There was no suggestion before us that the term “available” was intended to have a special meaning in the DTC. We fall back, therefore, on the ordinary usage of the term, which we consider means in its context no more than a residence being “able to be used” by a person or “at the disposal of” a person (as per the definition in the Oxford English Dictionary). That is a factual concept which can readily be applied by a court or tribunal, and was applied by the FTT in the present case. The FTT properly did not focus on the question of legal rights, nor did it assume that Deepdale was Mr McCabe’s home simply because his wife owned the property and had her home there. Rather, the FTT based its conclusion on a factual finding that Mr McCabe could have stayed at Deepdale whenever he wanted to, Mrs McCabe having acknowledged that she would have given permission if asked. That was a conclusion that the FTT was entitled to reach on the evidence before it.
Possession of Deepdale
Ms Shaw relied on the reference in §12 of the Commentary to the relevant residence being where the taxpayer “owns or possesses” a home. She said that Mr McCabe was not in possession after April 2006, since he had removed himself and his possessions and had handed over the keys.

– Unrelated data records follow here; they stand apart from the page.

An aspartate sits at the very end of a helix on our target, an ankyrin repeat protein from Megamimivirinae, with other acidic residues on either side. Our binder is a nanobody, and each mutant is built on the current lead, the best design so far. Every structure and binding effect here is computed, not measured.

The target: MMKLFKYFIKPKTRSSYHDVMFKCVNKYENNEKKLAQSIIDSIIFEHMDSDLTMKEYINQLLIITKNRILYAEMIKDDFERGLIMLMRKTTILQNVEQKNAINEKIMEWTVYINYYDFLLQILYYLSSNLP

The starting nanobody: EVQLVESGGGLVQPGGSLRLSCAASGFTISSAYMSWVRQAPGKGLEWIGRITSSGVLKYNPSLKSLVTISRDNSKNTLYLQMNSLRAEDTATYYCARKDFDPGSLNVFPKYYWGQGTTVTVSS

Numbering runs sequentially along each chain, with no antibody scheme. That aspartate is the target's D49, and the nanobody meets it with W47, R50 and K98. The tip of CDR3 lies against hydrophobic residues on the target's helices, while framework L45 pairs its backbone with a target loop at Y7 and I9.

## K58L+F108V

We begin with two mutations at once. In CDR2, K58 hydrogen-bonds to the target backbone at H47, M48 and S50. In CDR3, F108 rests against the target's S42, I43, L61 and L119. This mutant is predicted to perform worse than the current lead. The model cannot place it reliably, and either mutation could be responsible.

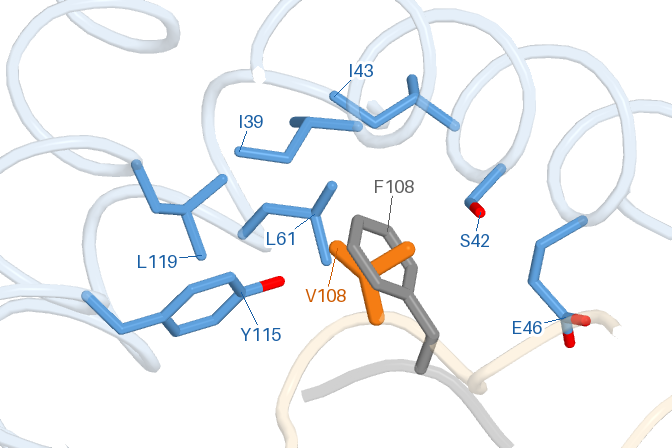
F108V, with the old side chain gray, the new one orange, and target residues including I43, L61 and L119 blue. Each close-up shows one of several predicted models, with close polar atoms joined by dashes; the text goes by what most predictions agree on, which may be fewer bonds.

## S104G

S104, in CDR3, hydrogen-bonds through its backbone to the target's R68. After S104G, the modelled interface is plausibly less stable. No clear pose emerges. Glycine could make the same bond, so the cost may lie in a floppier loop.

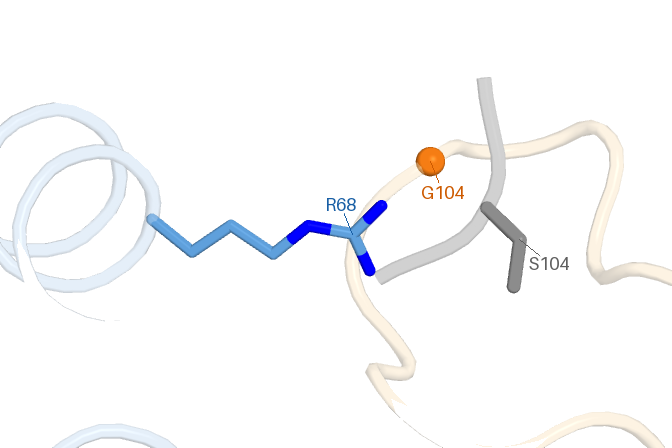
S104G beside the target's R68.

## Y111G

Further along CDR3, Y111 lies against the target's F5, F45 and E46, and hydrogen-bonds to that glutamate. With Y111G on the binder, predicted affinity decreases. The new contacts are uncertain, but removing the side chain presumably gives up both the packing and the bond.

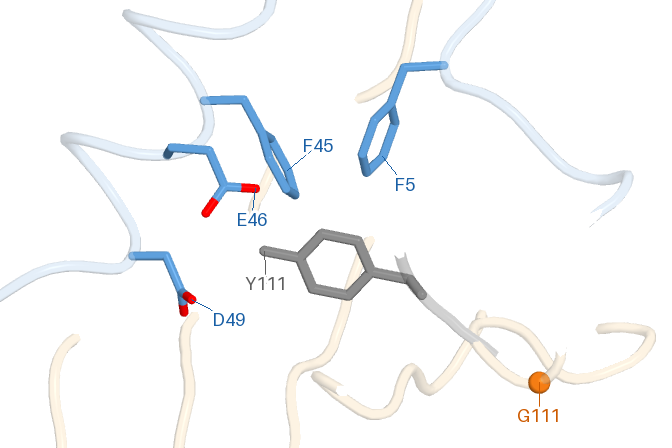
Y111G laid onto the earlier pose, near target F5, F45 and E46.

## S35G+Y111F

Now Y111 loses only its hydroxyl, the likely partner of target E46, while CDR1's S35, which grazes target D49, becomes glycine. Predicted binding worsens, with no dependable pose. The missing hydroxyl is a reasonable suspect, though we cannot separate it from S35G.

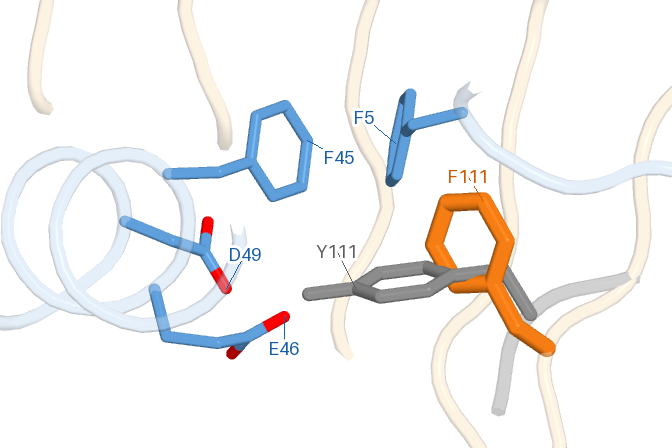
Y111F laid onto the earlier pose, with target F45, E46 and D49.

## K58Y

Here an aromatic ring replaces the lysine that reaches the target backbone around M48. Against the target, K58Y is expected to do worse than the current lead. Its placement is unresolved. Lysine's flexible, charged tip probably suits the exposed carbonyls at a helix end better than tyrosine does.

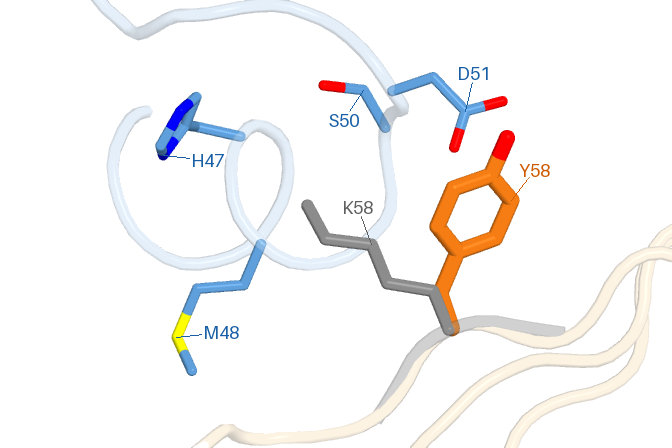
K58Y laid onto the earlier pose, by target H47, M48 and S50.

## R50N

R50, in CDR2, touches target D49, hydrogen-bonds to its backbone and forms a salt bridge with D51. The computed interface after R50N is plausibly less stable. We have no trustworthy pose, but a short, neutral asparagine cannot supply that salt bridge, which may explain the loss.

The reference to owning or possessing a home in the Commentary makes clear that legal ownership is not required. Beyond that, we do not consider that the concept of “possessing” a home adds anything to the remainder of the relevant passages of the Commentary, which refers to the permanent and continuous availability of the home for the use of the taxpayer. The FTT found that Deepdale was available to Mr McCabe to use, and that “he did use it throughout the Relevant Period” (§229(2)). Ms Shaw has not challenged that factual assessment on Edwards v Bairstow grounds.
We also find it entirely within the ability of the FTT to have disregarded what it saw as the “artificial step” of Mr McCabe handing the keys of Deepdale to Mrs McCabe (§229(4)). As the FTT observed at §214, it was required to adopt a purposive approach to the interpretation of the DTC: Bayfine UK v HMRC [2012] 1 WLR 1630, §50. The FTT considered that the reality of the situation was that, notwithstanding the handover of the keys, in practice the house was available to Mr McCabe during the Relevant Period. Ms Shaw’s submission that he did not have the “practical ability” to stay at Deepdale is therefore simply inconsistent with the FTT’s unchallenged findings of fact.
Whether Mr McCabe had chosen to give up his home at Deepdale
Ms Shaw said that the statement in §12 of the Commentary that “the individual must have arranged and retained [the home] for his permanent use” demonstrates that the focus must be on the acts of the taxpayer, such that if a taxpayer chooses to give up their permanent home in a jurisdiction, then that choice should be respected.
We agree with that as a matter of principle. Whether or not that is the case, however, must be determined on the basis of the facts before the court or tribunal, by reference to all of the relevant evidence.
The FTT’s conclusion was that, on the evidence before it, although Mr McCabe had removed his personal belongings from Deepdale, the house did in fact remain available to him as his permanent home in the UK during the Relevant Period. The example at §13 of the Commentary of an individual choosing to rent their home to a third party, such that they no longer had the possibility of staying there, was relied on by Ms Shaw but in fact supports the FTT’s conclusion (as the FTT found at §230): unlike that example, the FTT found that Mr McCabe was in fact able to stay at Deepdale whenever he wanted, and for as long as he wanted.
This was not, therefore, a case where on the facts Mr McCabe had given up his permanent home in the UK. Not only did the home remain available to him, but (as we have already noted) the FTT found that he did in fact use it throughout the Relevant Period.
Mr McCabe’s decision not to spend nights at Deepdale
Ms Shaw said that Mr McCabe did not in fact spend a single night at Deepdale during the Relevant Period, which she said shows that Mr McCabe did not treat it as his home.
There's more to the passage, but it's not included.